━━ DATA RECORDS ━━

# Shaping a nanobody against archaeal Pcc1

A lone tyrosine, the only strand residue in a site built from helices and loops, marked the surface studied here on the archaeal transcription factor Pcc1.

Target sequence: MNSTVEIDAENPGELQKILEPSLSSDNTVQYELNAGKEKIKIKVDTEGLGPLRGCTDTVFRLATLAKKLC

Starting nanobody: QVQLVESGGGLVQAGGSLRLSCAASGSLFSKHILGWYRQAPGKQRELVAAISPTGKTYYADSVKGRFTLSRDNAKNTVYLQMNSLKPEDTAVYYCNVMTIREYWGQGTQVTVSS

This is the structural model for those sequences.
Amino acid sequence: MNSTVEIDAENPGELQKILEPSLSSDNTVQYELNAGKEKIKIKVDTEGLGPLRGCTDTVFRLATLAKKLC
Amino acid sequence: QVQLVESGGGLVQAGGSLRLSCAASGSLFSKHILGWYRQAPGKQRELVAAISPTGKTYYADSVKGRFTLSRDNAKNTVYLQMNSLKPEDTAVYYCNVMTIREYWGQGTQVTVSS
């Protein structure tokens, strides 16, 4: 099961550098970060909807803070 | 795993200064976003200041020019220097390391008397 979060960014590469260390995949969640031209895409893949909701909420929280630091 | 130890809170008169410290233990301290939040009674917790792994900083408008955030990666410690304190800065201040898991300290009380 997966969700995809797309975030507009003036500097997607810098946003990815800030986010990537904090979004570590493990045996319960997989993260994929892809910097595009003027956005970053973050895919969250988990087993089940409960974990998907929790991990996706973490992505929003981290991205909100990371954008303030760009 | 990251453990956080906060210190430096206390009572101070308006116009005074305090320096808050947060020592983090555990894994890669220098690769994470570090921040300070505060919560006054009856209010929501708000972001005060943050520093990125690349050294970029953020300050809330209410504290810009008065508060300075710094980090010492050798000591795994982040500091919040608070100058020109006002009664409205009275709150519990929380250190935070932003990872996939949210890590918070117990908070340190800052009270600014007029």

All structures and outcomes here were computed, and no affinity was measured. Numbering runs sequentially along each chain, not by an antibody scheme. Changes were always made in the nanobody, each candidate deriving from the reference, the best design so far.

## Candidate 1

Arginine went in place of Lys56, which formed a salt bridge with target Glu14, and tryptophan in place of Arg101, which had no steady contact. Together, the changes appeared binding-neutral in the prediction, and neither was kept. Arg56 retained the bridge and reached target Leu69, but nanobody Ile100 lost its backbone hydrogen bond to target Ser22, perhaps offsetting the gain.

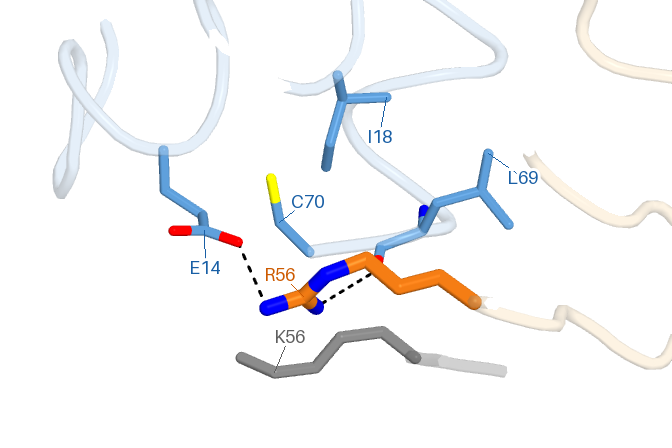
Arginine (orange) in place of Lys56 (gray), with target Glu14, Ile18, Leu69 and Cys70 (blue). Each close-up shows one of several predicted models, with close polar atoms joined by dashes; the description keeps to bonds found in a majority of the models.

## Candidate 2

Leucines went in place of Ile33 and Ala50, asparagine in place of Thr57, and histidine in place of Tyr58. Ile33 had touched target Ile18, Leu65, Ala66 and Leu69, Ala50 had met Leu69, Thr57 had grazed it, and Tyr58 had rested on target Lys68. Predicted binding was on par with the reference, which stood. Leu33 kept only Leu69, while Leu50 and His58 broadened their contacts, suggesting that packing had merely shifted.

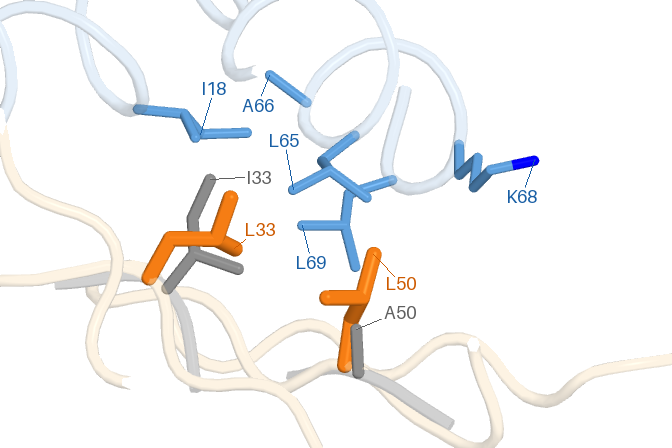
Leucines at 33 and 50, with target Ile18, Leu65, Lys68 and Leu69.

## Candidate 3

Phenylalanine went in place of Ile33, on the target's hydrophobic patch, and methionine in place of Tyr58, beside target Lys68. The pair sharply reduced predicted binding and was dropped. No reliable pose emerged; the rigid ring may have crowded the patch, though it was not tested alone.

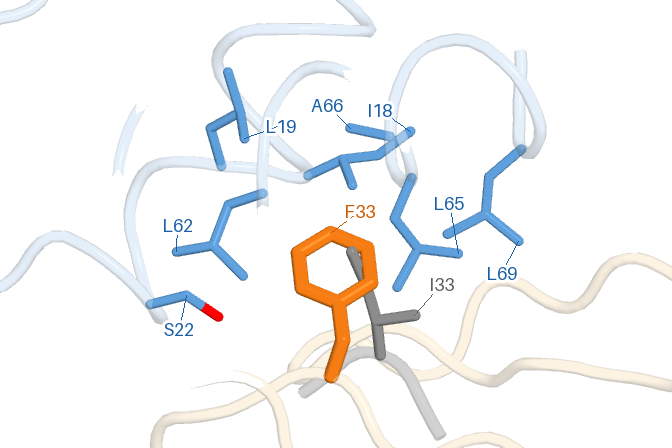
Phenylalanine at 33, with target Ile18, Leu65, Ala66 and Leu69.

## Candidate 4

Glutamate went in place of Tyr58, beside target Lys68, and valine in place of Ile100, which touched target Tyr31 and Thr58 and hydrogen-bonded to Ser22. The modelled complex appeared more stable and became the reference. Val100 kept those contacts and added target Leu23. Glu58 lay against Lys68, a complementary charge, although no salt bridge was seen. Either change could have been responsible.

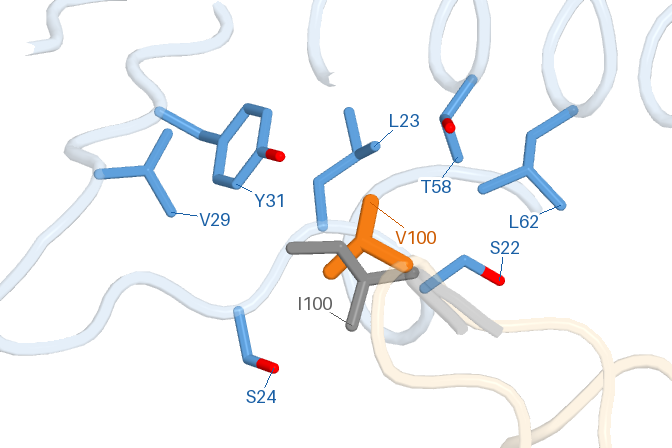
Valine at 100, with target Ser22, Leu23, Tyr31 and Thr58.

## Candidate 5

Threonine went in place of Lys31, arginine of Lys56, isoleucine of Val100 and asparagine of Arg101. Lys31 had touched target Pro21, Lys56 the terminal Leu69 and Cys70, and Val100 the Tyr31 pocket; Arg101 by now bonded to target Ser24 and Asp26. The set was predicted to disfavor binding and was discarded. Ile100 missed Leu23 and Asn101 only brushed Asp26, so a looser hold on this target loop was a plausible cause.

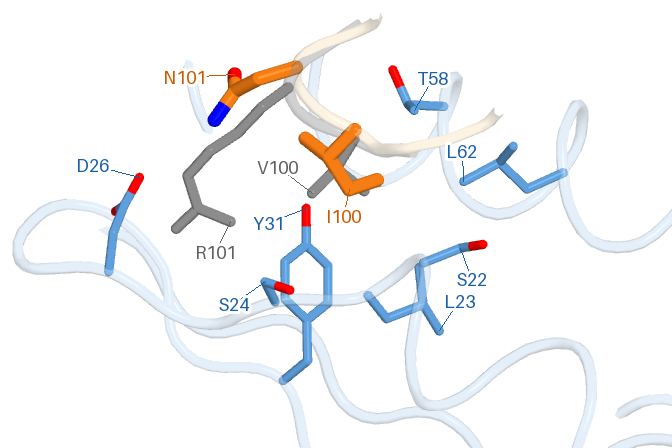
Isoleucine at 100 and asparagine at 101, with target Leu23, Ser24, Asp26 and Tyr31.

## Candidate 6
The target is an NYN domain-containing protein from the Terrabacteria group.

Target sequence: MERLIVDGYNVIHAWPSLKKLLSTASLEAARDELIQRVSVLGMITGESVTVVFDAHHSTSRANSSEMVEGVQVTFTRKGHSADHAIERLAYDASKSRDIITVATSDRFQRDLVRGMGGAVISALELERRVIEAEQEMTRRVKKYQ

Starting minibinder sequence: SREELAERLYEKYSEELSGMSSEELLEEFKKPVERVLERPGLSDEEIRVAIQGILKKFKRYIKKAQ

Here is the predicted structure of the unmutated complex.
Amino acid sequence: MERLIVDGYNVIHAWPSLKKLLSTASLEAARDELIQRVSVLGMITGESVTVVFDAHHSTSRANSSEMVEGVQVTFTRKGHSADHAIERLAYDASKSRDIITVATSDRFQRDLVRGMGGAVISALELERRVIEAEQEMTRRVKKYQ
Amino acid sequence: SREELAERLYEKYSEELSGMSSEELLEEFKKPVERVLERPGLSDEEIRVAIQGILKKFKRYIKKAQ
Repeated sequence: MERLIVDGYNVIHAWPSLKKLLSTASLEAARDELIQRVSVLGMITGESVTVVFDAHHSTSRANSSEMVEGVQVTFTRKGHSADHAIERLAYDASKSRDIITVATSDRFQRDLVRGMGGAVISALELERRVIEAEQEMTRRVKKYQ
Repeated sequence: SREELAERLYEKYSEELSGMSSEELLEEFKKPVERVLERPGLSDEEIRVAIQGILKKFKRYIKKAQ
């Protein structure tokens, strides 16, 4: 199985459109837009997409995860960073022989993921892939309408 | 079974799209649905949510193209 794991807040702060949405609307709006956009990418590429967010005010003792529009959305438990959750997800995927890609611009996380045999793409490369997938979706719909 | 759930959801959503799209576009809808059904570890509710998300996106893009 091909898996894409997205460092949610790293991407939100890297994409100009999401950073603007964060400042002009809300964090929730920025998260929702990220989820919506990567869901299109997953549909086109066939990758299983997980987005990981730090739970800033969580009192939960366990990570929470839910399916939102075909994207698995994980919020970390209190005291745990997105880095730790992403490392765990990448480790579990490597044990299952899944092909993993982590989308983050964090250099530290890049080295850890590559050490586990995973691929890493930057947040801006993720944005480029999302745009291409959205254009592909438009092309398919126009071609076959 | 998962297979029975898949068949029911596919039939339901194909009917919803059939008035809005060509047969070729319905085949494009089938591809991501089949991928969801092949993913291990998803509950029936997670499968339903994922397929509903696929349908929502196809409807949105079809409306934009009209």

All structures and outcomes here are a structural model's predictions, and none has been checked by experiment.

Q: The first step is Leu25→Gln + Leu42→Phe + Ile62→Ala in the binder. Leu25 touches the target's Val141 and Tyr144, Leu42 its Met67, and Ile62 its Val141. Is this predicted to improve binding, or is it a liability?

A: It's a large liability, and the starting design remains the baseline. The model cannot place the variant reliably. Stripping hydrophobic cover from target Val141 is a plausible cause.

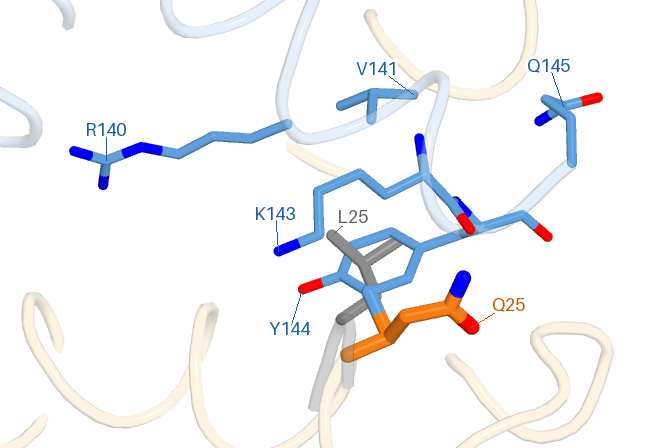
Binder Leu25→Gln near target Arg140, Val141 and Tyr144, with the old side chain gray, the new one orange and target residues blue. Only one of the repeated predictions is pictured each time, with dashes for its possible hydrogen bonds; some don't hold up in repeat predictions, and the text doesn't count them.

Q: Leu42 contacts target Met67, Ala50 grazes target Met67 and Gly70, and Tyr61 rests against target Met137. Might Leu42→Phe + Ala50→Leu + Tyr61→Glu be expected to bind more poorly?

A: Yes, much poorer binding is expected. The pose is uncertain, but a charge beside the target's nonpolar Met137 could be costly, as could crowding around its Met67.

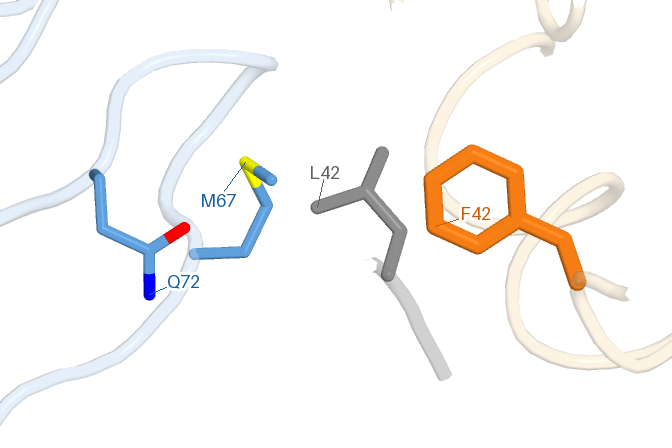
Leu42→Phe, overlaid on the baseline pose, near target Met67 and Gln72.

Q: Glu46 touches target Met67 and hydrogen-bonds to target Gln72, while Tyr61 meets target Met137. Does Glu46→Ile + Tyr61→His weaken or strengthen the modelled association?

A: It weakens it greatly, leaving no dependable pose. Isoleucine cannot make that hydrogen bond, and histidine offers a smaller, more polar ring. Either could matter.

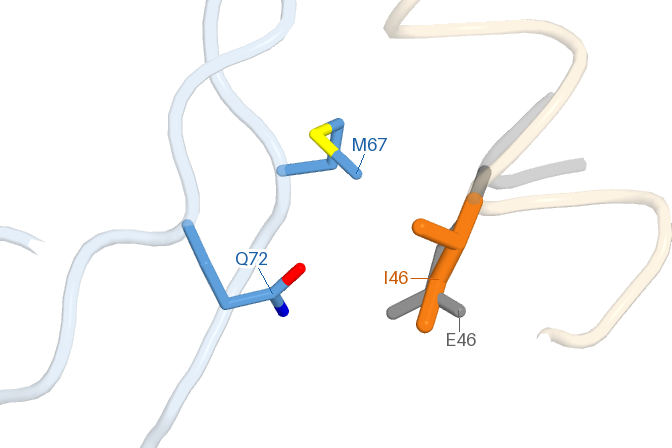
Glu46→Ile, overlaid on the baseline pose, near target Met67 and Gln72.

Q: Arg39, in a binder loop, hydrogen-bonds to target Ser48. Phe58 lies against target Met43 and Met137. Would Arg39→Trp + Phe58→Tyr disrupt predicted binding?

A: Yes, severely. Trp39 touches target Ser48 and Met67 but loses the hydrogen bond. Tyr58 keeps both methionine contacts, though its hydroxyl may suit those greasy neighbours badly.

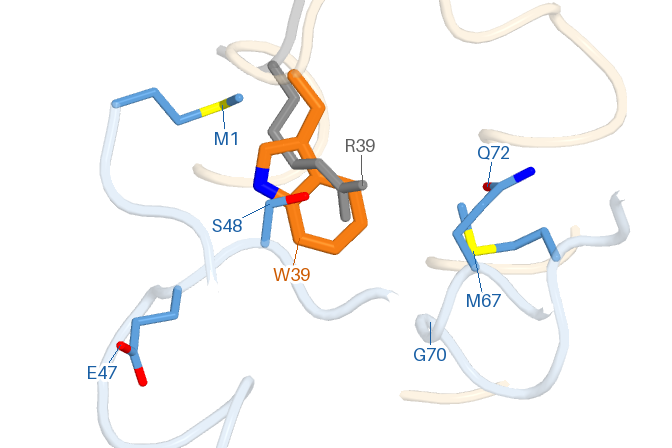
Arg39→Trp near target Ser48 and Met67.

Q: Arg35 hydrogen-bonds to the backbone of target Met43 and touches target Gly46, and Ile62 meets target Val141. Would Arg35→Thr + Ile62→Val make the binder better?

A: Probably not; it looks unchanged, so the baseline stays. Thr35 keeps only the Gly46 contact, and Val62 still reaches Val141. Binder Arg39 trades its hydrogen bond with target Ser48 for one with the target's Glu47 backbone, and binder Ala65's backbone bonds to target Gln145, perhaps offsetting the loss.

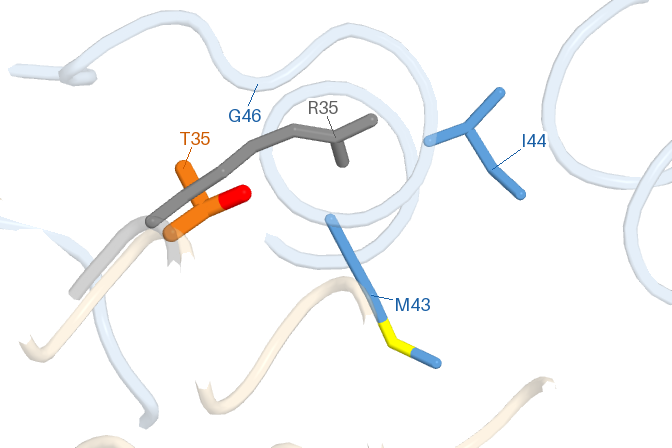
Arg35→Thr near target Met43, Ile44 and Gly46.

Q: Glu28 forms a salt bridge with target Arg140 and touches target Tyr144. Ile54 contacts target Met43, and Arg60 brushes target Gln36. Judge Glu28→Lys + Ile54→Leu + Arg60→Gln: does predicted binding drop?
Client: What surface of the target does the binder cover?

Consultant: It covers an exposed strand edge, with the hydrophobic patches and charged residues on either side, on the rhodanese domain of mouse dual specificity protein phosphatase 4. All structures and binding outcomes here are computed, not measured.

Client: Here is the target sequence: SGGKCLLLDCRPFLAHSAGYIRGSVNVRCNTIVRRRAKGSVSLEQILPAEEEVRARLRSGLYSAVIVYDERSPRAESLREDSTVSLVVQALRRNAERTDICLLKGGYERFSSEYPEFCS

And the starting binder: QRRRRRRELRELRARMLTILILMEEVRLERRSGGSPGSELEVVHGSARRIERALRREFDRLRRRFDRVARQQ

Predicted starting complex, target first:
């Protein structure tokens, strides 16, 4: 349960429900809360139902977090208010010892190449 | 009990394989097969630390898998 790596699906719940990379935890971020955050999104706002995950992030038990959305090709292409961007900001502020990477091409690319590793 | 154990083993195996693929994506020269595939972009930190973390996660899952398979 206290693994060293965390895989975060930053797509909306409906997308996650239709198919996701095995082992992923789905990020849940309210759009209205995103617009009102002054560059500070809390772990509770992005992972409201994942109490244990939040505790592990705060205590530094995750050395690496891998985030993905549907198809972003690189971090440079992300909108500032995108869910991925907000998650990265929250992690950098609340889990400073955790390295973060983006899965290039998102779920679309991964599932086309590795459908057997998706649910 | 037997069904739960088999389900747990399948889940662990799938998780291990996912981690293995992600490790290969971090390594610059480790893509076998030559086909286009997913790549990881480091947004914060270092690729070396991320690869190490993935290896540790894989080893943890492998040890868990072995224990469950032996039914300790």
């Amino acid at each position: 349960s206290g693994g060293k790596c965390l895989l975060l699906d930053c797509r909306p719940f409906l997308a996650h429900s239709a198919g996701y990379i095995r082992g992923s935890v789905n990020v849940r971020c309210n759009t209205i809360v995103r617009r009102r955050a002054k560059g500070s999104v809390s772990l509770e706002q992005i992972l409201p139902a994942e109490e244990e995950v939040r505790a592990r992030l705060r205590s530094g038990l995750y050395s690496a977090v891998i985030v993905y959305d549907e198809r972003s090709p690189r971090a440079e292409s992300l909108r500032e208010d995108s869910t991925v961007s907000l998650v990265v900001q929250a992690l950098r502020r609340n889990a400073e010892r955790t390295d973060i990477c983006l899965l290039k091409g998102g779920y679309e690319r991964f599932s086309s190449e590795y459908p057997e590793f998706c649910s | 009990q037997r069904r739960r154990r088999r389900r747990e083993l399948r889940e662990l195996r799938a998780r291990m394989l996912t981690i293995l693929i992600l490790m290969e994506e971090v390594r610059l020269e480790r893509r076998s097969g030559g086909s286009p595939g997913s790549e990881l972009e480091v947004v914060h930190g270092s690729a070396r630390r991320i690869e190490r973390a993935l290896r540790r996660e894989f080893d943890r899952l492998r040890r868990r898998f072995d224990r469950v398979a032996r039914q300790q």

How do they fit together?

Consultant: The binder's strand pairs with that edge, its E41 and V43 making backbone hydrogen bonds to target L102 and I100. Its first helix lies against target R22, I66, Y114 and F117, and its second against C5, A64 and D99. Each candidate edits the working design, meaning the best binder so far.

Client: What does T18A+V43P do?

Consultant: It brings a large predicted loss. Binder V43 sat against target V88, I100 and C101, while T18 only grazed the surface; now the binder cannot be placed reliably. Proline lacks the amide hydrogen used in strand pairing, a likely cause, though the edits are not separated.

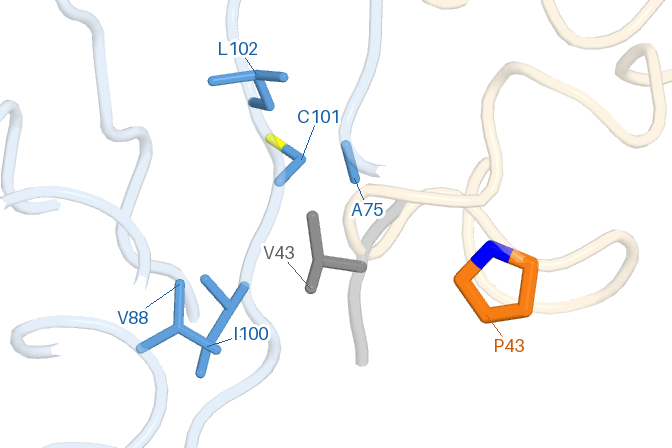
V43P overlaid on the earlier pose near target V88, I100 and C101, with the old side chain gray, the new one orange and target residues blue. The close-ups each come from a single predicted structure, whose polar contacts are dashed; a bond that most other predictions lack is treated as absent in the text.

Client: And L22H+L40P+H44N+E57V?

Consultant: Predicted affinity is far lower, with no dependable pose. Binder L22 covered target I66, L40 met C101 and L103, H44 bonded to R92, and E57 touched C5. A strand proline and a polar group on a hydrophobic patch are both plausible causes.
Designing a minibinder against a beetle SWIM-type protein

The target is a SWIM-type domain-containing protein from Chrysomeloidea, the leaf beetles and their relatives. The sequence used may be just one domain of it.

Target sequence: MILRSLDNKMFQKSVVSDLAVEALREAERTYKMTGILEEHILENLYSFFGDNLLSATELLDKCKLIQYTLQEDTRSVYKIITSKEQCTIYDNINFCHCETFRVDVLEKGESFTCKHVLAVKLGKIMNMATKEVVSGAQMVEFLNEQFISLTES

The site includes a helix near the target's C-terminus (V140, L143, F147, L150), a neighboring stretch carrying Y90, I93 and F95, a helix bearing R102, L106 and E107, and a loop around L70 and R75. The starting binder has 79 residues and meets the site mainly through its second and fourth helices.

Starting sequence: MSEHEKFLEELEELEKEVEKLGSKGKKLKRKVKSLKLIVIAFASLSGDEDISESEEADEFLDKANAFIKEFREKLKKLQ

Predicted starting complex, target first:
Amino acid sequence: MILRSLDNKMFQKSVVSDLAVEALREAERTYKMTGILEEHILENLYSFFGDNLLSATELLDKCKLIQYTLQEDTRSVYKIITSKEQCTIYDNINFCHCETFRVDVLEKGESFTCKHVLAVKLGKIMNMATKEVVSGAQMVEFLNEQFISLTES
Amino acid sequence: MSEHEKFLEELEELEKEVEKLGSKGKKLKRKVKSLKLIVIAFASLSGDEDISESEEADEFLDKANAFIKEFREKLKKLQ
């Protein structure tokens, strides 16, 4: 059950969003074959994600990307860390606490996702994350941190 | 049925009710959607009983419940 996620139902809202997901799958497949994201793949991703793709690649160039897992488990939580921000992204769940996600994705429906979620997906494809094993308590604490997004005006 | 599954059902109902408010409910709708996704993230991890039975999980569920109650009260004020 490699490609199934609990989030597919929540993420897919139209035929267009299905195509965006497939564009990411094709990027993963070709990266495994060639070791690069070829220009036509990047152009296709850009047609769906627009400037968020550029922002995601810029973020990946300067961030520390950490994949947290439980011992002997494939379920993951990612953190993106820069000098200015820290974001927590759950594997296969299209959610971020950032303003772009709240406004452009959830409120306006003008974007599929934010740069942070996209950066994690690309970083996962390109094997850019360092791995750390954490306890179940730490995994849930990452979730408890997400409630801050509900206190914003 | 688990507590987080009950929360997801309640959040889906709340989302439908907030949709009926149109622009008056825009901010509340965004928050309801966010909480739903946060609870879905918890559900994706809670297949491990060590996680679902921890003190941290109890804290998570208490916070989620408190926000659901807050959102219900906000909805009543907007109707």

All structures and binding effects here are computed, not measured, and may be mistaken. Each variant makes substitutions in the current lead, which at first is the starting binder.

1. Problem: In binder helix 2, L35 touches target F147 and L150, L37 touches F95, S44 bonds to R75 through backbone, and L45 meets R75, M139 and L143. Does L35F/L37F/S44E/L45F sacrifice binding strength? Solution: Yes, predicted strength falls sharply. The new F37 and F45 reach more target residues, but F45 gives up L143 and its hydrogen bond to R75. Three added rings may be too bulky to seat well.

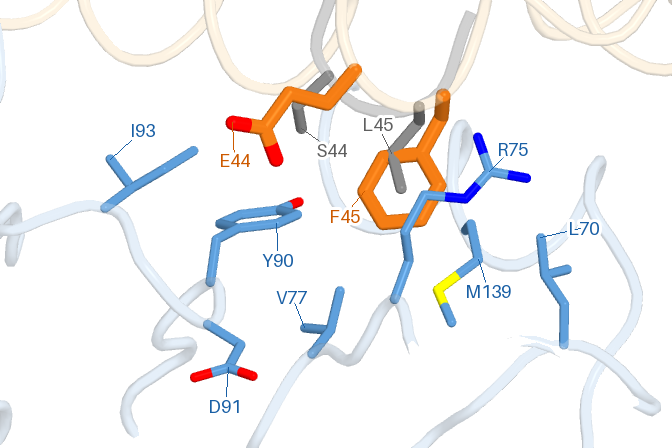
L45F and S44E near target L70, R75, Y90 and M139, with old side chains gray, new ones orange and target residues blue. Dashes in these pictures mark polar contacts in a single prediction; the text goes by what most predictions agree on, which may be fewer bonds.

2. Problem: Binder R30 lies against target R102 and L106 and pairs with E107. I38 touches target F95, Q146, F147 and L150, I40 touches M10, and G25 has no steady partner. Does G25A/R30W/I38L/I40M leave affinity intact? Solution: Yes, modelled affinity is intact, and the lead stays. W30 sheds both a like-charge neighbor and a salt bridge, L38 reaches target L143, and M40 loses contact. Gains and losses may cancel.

━━━

* _EXERCISE PROMPT_
Scan the data above and copy every line with "been" in it.

* _THE COMPLETED TASK_
Glutamate went in place of Tyr58, beside target Lys68, and valine in place of Ile100, which touched target Tyr31 and Thr58 and hydrogen-bonded to Ser22. The modelled complex appeared more stable and became the reference. Val100 kept those contacts and added target Leu23. Glu58 lay against Lys68, a complementary charge, although no salt bridge was seen. Either change could have been responsible.
All structures and outcomes here are a structural model's predictions, and none has been checked by experiment.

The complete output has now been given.